Driverless cars? Not unless there's a mass cull first. Serious questions.

In my experience this concept is only ‘exciting’ for anti driver minorities, those who earn from such development and those who have no realistic understanding of the crucial nature of the driver to the community and indeed to safety. 



Unlike driver-less trains, motor transport doesn’t travel between just two fixed points on tracks, but by infinitely variable journeys, with opposing traffic or slower and stationary traffic on the track and a track shared by people and animals too. 

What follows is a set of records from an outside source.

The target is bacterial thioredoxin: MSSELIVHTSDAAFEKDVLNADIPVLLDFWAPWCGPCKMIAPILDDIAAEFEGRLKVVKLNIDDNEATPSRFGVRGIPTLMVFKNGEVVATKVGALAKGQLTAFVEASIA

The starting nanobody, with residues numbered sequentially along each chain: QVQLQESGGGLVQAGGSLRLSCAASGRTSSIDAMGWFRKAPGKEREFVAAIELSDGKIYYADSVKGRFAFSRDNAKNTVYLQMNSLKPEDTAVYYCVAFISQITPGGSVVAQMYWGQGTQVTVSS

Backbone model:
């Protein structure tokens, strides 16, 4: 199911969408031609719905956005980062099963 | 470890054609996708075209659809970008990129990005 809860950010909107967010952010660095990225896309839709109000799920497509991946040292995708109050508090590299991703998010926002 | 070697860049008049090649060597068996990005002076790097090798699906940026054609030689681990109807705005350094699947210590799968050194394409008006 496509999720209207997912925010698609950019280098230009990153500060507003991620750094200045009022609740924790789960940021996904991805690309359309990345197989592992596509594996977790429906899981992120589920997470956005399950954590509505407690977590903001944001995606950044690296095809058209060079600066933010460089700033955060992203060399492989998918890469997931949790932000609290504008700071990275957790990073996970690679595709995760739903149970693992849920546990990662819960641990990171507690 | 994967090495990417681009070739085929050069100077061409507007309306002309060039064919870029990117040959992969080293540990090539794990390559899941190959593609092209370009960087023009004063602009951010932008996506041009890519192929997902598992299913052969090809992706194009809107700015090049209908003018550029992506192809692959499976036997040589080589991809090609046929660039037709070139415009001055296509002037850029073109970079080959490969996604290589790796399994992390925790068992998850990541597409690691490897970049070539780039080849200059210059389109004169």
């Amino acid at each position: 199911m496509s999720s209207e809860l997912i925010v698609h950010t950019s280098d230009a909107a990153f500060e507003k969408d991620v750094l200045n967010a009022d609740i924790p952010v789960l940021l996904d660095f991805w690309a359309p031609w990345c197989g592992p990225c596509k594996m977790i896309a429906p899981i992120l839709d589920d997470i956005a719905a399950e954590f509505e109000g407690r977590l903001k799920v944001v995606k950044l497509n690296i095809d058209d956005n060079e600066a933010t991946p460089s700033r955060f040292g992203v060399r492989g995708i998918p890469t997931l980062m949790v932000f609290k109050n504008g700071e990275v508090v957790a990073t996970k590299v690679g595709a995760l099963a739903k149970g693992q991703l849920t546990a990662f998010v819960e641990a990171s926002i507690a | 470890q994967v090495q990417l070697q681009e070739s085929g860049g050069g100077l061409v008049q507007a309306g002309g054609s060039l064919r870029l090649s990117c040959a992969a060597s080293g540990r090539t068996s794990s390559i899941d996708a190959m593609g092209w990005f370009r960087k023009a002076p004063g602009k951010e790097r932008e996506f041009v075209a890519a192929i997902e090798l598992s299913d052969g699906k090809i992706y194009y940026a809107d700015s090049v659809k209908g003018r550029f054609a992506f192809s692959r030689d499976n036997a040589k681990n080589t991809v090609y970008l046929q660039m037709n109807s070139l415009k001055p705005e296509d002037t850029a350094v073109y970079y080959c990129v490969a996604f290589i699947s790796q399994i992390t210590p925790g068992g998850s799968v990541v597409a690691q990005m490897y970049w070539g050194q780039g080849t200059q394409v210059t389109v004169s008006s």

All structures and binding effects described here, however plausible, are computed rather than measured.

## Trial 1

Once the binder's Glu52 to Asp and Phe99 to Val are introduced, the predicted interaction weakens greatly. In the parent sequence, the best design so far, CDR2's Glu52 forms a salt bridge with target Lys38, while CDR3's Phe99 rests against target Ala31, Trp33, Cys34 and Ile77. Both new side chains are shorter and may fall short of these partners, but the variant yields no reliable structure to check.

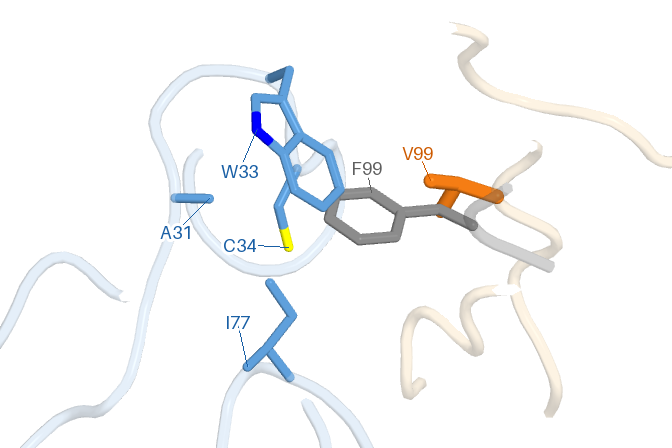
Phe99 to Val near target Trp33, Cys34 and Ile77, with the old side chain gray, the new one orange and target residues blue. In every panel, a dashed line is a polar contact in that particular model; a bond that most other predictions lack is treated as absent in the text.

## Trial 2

Of course it is possible, with sensors, to provide a certain degree of mechanical reaction to other bodies so that in test areas very impressive and ‘exciting’ results can be achieved. However we are deceiving ourselves if we believe that any sensor can see detail a mile ahead and to either side, or the child at the corner of a building. To be able to see approaching vehicles across a couple of fields and begin to react is a long way off if at all possible.
  
If we are talking about ‘the future’, before we entertain any development like this, we must first identify who or what we don’t need on our roads. We should already be doing this for current road safety but it will be absolutely essential for automated systems for efficiency, safety, and economics. There would be no sense programming automated systems to run at speeds based on unnecessary built in hazards such as cyclists and horse riders.

 There are already contradictions in what a safe passing distance is and the Highway Code advice is clearly wrong and flawed. See how I have addressed the issue at: http://bit.ly/1f9RWmm  whilst the cyclists themselves want drivers to drive with tape measures it seems. So how is an automated system to be programmed in all aspects and by whom? Their driving expertise will be what? Surely we will not be doing this with the usual rag bag of vested interest amateurs or anti driver anti capitalist greens posing as road safety charities are we? 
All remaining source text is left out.